Nebraska has created and expanded two property tax relief programs that are delivered via tax credits. The larger program – designed to offset the cost of school property taxes – is delivered via a refundable income tax credit that individual taxpayers claim at the end of the year. This program has been dogged by inconsistent utilization by taxpayers. In other words, taxpayers are not claiming all the property tax relief that is allocated for them in state appropriations for property tax relief. The cause of this problem is that the tax relief is “taxpayer active,” meaning taxpayers must put in work to figure out how to claim the credit instead of tax relief being delivered to them directly via lower property tax rates.

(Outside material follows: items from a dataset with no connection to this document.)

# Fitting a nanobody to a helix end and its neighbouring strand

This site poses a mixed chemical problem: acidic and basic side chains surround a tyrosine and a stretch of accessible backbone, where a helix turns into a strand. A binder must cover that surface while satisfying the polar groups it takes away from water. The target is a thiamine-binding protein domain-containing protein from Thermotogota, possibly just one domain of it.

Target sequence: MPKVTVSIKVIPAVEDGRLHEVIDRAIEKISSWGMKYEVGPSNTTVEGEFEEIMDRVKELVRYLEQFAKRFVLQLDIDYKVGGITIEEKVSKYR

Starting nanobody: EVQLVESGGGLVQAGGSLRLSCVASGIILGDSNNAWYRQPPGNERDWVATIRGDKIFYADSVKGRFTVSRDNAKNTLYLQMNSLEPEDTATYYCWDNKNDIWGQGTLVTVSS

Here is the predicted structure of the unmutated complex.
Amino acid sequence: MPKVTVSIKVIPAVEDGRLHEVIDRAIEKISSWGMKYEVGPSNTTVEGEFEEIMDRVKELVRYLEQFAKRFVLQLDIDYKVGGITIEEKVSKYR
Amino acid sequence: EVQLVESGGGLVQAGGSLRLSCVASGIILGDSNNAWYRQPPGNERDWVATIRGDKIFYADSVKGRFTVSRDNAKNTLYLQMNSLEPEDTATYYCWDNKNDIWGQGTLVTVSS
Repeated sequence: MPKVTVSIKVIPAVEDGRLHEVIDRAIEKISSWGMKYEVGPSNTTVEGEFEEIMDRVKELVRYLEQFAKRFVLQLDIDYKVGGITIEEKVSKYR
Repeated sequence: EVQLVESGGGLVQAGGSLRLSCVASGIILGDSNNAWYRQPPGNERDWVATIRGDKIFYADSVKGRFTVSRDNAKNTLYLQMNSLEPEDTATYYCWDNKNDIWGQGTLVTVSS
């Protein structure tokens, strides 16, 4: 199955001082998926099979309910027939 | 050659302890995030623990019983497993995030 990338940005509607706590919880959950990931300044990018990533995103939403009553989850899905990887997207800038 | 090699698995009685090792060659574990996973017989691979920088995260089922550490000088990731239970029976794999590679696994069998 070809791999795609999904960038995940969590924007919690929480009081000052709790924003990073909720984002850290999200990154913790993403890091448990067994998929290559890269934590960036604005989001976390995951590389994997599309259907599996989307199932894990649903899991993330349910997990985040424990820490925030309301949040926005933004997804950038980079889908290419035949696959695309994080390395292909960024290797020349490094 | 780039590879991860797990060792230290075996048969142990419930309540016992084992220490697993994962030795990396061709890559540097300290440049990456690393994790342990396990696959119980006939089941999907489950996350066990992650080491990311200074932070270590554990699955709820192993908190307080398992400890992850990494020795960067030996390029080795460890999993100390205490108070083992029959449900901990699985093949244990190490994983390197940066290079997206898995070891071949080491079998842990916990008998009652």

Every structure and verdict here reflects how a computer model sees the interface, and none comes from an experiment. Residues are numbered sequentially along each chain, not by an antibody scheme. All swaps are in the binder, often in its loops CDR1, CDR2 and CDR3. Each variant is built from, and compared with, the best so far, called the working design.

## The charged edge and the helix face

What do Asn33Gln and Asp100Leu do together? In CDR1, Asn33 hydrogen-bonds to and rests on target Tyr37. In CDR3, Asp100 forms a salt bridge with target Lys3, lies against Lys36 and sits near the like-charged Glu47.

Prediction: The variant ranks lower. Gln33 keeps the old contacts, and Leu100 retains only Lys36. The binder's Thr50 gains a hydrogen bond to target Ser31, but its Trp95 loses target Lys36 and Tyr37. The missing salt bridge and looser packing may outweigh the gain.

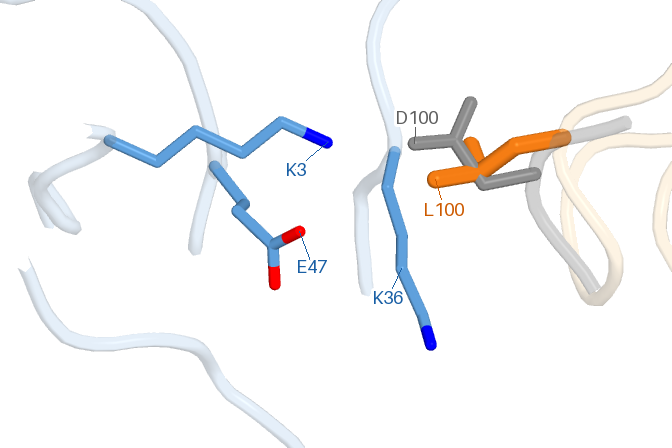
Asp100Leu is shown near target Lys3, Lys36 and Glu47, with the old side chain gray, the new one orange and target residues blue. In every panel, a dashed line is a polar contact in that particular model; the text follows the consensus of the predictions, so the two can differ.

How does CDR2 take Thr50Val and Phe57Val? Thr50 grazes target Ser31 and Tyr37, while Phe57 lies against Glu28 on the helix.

Using the same money to directly reduce school property taxes, as Pillen proposes, would solve this problem.  

Pillen has also proposed a property tax cap that would only allow property tax levies (dollars collected) to grow by a limited amount each year. In other words, the total dollars collected could increase by, for example, 2%. This is important for two reasons. First, it restrains the growth in local tax levies, some of which have seen stupendous increases due to soaring valuations. Second, it guarantees that state funding to reduce property taxes would actually result in dollar-for-dollar decreases in property taxes. 

Senator Lou Ann Linehan’s LB 1414 contains one version of how to enact a property tax levy cap. It limits how much property tax collections can grow from one year to the next, which provides the key protection needed for homeowners. In addition, Senator von Gillern’s LB 1241 contains an alternative way to achieve the same goal. LB 1241 would require levy rates to fall in order to offset valuation increases. Both are commendable approaches to ensure that property taxes don’t soar when home valuations increase, and they will be further contrasted in Platte Institute’s ongoing writing on this topic. 

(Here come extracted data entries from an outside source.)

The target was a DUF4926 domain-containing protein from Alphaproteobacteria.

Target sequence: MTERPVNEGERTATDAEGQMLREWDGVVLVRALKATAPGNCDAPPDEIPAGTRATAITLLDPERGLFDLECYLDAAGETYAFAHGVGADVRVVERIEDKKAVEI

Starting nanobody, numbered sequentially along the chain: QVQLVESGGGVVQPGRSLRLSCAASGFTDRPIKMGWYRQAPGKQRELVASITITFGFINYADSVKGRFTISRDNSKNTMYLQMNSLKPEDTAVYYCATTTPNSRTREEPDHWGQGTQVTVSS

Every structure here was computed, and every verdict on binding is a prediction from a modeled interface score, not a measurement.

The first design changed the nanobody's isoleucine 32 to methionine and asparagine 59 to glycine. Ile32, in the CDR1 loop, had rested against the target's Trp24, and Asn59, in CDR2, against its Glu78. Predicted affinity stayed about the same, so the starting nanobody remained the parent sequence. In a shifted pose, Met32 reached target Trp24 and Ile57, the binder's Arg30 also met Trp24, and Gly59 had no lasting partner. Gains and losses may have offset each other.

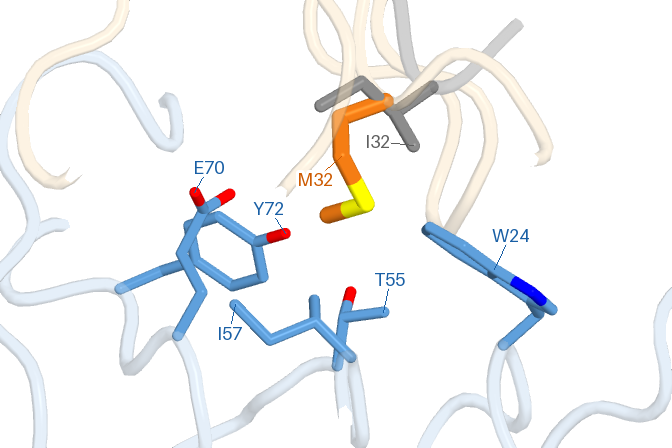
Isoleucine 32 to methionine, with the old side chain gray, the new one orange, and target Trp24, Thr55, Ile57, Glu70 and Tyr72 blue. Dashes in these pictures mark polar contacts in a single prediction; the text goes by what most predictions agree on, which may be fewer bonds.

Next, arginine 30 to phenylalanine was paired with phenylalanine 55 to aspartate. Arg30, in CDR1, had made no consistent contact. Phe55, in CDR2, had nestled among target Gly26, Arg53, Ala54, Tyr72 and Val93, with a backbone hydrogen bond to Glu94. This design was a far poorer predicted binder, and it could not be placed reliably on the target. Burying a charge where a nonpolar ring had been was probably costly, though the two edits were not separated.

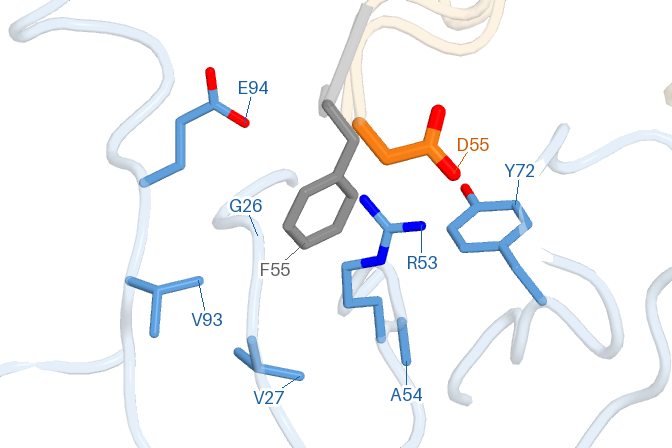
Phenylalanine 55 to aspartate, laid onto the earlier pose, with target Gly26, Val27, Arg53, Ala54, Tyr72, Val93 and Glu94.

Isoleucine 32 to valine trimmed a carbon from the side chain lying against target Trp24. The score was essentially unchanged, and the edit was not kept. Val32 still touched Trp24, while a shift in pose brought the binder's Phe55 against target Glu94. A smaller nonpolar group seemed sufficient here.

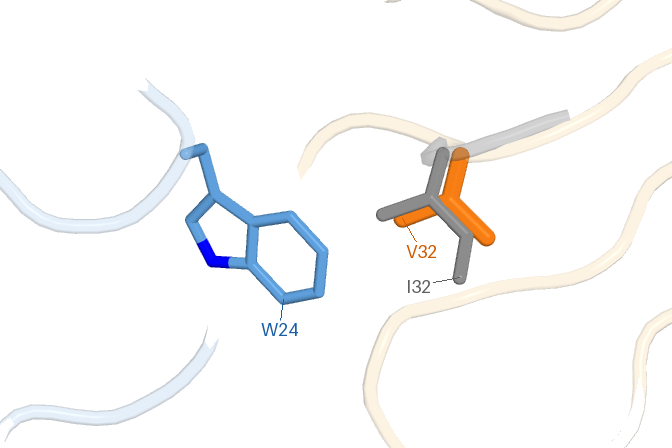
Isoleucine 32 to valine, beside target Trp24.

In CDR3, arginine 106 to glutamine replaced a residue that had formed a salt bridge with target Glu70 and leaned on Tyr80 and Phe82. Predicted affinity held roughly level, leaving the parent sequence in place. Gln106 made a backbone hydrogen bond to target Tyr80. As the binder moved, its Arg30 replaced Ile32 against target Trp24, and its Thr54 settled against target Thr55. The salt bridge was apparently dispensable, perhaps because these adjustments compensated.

Governor Pillen hit a home run on income tax relief in his first year. The changes to individual and corporate income taxes were years in the making and have transformed Nebraska’s competitive tax landscape. 

Property tax reform is the obvious next step, and Pillen’s outlined solutions generally drive Nebraska in the correct direction. In a follow-up blog, Platte Institute will consider the trade-offs for Pillen’s pathway to achieve a 40% property tax reduction, and offer alternative routes that result in better tax efficiency and enhanced competitiveness.